We present the EKNOT system that automatically discovers major events from online news articles, connects each event to its discussion in Twitter, and provides a comprehensive summary of the events from both news media and social media’s point of view. EKNOT takes a time period as input and outputs a complete picture of the events within the given time range along with the public opinions. For each event, EKNOT provides multi-dimensional summaries: a) a summary from news for an objective description; b) a summary from tweets containing opinions/sentiments; c) an entity graph which illustrates the major players involved and their correlations; d) the time span of the event; and e) an opinion (sentiment) distribution. Also, if a user is interested in a particular event, he/she can zoom into this event to investigate its aspects (subevents) summarized in the same manner. EKNOT is built on real-time crawled news articles and tweets, allowing users to explore the dynamics of major events with minimal delays.

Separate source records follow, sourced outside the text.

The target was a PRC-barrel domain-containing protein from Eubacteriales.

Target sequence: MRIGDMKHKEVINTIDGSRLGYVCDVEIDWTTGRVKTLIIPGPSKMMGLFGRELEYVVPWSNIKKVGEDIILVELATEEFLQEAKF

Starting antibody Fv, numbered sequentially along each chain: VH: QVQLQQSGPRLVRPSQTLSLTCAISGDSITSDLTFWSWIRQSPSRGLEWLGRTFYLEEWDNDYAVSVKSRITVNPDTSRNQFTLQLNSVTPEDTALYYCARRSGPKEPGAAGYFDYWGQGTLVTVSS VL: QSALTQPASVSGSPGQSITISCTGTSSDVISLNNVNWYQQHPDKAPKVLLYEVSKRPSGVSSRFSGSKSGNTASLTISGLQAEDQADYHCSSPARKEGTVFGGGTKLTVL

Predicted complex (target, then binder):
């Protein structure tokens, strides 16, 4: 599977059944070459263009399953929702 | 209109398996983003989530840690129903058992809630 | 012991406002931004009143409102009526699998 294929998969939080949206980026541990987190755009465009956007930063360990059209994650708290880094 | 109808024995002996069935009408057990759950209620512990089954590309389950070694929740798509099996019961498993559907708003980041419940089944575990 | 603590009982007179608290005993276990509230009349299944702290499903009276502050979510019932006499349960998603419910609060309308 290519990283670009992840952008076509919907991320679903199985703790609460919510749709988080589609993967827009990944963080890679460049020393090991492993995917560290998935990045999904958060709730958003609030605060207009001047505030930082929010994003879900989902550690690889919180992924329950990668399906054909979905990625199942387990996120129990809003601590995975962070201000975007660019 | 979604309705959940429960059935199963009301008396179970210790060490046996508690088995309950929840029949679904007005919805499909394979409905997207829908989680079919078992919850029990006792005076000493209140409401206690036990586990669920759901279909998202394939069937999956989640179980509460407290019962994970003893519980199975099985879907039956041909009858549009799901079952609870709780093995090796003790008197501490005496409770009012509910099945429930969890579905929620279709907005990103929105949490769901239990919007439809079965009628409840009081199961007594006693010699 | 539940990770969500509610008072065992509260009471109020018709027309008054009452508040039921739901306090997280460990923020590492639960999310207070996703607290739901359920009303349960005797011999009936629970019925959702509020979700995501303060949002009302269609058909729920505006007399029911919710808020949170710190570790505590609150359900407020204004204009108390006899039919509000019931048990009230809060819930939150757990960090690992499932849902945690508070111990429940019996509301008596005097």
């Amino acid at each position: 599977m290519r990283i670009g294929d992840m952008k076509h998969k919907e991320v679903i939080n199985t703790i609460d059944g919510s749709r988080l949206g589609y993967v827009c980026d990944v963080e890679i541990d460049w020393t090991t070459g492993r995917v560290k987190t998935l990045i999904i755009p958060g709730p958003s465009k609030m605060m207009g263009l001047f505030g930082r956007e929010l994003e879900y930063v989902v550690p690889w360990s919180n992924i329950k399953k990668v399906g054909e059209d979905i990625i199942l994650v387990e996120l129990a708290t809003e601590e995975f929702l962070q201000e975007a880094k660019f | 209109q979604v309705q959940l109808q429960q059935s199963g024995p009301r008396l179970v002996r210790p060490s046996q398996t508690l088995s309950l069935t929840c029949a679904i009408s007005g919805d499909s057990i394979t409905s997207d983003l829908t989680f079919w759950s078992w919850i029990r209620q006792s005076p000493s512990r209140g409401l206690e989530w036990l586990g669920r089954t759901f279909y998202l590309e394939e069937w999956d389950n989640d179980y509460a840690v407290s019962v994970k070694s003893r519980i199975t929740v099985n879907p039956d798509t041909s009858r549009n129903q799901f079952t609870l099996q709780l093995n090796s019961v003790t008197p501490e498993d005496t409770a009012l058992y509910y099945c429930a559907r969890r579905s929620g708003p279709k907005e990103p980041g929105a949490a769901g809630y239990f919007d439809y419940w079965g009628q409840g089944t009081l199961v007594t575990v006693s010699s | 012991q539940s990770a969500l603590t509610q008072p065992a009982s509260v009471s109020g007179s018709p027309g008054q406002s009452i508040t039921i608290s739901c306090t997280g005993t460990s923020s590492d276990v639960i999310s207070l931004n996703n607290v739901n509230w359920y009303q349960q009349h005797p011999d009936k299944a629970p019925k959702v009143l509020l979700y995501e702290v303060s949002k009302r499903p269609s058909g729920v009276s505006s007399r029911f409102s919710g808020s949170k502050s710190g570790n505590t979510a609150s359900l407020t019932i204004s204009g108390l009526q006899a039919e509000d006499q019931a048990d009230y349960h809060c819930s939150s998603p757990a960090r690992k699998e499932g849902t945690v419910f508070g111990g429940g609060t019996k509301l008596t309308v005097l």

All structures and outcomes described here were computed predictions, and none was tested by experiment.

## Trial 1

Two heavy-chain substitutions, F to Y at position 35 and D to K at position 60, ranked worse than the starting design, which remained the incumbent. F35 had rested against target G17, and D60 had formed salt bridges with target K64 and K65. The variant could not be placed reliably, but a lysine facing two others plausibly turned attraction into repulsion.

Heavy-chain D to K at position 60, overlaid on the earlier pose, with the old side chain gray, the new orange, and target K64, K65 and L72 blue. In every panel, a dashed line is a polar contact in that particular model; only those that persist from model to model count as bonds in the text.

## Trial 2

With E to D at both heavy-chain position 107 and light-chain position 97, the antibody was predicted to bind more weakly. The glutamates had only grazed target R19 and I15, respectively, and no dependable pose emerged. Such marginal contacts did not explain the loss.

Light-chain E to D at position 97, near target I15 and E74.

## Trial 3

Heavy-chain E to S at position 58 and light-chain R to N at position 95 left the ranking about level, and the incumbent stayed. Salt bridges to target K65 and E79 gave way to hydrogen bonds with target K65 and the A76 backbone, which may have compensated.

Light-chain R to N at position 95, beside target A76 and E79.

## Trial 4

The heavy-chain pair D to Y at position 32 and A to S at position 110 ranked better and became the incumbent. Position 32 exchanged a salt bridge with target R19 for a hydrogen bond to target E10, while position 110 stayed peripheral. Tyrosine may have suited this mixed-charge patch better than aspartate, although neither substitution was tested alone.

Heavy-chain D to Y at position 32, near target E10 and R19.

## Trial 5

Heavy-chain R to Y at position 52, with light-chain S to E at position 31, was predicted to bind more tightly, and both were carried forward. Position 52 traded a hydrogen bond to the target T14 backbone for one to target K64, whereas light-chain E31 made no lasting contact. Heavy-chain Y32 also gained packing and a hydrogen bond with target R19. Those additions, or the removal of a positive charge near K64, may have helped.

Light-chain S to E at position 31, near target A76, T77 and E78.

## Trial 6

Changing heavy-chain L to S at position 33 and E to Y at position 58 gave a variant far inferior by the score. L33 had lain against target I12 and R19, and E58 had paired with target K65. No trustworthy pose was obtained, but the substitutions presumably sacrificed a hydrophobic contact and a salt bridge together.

IJCAI Conference 2016 Conference Paper

Learning Hostname Preference to Enhance Search Relevance

  • Jingjing Wang
  • Changsung Kang
  • Yi Chang
  • Jiawei Han

Hostnames such as en. wikipedia. org and www. amazon. com are strong indicators of the content they host. The relevant hostnames for a query can be a signature that captures the query intent. In this study, we learn the hostname preference of queries, which are further utilized to enhance search relevance. Implicit and explicit query intent are modeled simultaneously by a feature aware matrix completion framework. A block-wise parallel algorithm was developed on top of the Spark MLlib for fast optimization of feature aware matrix completion. The optimization completes within minutes at the scale of a million x million matrix, which enables efficient experimental studies at the web scale. Evaluation of the learned hostname preference is performed both intrinsically on test errors, and extrinsically on the impact on search ranking relevance. Experimental results demonstrate that capturing hostname preference can significantly boost the retrieval performance.